- **STUDY MATERIAL**:
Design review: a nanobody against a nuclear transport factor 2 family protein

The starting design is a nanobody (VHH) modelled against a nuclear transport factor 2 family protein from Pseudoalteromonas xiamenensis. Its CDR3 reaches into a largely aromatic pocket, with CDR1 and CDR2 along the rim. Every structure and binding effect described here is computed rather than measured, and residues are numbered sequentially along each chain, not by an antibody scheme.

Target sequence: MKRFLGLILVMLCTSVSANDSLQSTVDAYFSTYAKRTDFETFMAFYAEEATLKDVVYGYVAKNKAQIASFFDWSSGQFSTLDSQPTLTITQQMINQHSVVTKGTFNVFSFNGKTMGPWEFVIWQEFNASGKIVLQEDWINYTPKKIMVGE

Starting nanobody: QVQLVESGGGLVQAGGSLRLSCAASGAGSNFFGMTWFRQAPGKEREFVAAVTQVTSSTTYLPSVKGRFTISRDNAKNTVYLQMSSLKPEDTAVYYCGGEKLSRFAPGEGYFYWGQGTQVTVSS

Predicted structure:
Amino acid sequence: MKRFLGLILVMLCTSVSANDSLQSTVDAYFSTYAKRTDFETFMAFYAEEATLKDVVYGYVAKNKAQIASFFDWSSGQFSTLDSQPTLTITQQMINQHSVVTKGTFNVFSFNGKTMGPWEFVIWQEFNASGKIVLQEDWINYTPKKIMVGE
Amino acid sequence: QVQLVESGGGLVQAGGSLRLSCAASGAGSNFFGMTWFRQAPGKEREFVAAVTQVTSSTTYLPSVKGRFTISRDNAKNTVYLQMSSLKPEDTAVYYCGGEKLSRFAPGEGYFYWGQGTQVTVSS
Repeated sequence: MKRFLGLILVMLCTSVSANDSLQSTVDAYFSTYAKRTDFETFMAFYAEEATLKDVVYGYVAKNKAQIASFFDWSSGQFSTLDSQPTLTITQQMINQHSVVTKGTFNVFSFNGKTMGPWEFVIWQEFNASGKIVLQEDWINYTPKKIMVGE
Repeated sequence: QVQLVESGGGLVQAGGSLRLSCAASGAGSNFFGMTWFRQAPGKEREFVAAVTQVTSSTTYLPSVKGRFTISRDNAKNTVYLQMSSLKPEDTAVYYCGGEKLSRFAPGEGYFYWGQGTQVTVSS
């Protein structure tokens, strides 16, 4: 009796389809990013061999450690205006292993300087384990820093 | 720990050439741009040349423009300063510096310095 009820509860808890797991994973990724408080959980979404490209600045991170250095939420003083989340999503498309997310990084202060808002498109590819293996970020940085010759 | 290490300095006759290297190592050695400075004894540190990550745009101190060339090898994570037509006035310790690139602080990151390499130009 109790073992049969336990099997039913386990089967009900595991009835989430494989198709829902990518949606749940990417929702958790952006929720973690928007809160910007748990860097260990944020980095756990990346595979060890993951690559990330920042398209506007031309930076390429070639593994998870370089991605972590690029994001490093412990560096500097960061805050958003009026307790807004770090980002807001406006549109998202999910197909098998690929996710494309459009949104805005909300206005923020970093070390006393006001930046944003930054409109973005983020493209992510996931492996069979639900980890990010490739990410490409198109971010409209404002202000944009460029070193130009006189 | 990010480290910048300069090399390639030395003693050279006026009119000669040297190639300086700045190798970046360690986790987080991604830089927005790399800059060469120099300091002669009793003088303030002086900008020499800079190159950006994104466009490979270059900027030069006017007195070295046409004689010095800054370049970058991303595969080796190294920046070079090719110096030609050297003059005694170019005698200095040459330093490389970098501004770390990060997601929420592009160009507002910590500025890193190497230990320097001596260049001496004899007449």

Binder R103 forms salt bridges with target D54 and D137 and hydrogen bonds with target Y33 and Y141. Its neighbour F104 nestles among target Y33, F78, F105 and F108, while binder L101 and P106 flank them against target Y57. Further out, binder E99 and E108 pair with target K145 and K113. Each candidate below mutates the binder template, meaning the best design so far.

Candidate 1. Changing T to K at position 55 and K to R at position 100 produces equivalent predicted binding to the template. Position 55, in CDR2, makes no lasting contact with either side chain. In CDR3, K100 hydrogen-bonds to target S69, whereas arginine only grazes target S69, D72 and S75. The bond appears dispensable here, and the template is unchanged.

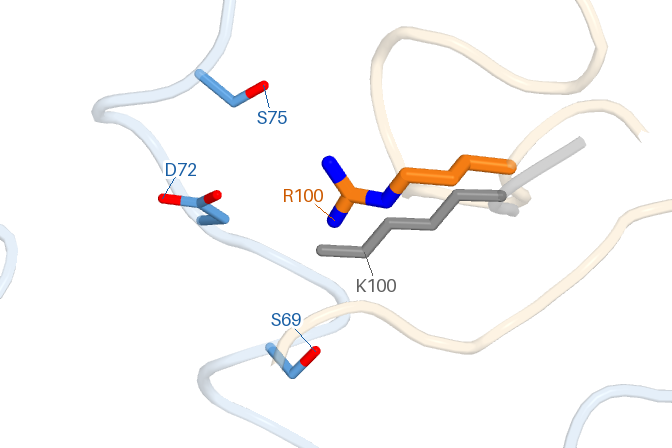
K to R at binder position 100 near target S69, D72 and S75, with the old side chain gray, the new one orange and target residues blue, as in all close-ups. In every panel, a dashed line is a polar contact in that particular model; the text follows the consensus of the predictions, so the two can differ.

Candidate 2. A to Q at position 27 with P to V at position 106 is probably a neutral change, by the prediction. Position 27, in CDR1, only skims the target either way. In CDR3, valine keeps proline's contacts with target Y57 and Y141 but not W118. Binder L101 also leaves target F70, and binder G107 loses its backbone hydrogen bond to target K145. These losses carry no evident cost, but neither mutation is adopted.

- **WORK ORDER**: For the records above, state the number of lines that include the string "Repeated" and add nothing.

- **EXERCISE RESPONSE**: 2